#### What the task asks:
Go through the data and copy each line where the word "MDEKLREIVDYAEYKYKEEGMSPPAALVLFARRAAALGYDKEVVYARYDYLRKRGVDEGEALLETLYYAYEYFRKRRAQ" shows up.

[Task inputs — start]

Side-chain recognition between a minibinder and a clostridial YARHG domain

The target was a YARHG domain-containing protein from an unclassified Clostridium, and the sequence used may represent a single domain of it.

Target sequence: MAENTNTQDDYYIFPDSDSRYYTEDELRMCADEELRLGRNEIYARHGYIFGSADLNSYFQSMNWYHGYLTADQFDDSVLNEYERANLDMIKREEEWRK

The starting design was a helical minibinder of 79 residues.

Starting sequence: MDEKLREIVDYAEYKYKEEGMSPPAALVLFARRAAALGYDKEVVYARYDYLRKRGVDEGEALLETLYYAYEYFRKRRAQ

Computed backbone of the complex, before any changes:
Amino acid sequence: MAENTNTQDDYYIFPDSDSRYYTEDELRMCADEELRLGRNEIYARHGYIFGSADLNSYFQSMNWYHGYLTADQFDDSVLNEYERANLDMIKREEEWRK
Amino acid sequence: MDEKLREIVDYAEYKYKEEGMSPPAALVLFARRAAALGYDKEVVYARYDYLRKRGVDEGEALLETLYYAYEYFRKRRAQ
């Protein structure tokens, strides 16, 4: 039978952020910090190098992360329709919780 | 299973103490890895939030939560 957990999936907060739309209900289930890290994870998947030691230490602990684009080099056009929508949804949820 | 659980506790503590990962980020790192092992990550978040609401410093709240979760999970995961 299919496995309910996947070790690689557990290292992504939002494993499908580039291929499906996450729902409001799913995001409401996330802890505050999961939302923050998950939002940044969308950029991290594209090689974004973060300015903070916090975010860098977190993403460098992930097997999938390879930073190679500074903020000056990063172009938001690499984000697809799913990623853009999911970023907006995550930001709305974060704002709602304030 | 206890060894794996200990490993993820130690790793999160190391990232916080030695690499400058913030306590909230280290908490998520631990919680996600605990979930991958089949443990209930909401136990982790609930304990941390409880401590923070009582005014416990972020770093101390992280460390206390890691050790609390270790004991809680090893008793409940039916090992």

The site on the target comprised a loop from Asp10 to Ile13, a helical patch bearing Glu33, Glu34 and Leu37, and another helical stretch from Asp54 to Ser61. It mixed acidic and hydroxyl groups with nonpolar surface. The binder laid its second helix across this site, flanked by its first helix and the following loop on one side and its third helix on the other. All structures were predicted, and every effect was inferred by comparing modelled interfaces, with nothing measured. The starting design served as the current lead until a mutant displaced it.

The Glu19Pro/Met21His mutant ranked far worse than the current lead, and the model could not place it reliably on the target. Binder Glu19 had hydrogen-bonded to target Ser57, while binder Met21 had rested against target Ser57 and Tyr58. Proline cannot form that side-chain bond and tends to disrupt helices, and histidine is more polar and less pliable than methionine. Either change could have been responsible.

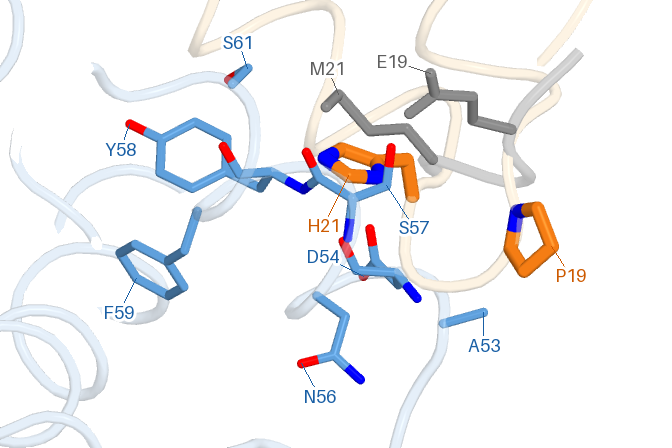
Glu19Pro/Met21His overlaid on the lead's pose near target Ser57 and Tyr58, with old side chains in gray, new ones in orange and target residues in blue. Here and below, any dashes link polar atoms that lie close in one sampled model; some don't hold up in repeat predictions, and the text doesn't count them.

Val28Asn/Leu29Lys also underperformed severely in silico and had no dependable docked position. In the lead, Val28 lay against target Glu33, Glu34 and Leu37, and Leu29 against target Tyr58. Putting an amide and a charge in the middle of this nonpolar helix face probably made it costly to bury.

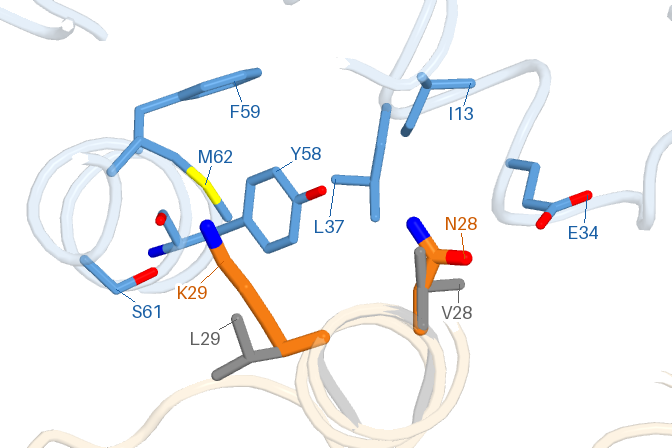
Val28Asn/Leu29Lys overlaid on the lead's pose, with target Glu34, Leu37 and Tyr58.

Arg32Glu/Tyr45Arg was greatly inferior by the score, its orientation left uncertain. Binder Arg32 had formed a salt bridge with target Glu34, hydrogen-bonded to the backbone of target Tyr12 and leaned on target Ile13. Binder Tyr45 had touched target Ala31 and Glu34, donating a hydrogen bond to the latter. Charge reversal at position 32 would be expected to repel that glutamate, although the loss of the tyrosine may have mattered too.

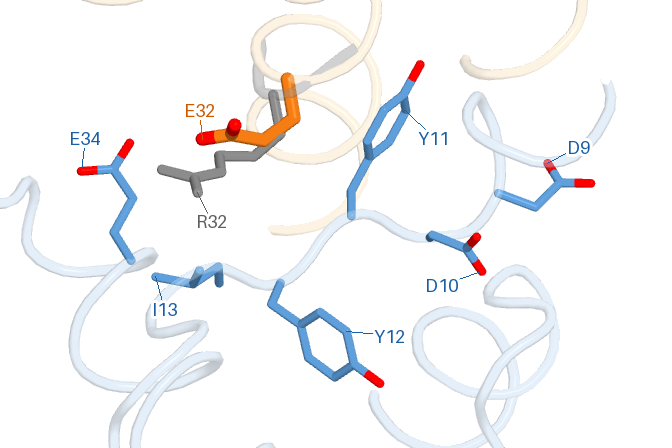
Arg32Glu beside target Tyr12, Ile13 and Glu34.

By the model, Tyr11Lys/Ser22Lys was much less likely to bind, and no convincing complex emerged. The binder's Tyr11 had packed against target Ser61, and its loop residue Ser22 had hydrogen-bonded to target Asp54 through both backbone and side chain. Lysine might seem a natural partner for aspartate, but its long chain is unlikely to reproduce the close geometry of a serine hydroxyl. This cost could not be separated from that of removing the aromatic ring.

[Task inputs — finish]

#### Solution below:
Starting sequence: MDEKLREIVDYAEYKYKEEGMSPPAALVLFARRAAALGYDKEVVYARYDYLRKRGVDEGEALLETLYYAYEYFRKRRAQ
Amino acid sequence: MDEKLREIVDYAEYKYKEEGMSPPAALVLFARRAAALGYDKEVVYARYDYLRKRGVDEGEALLETLYYAYEYFRKRRAQ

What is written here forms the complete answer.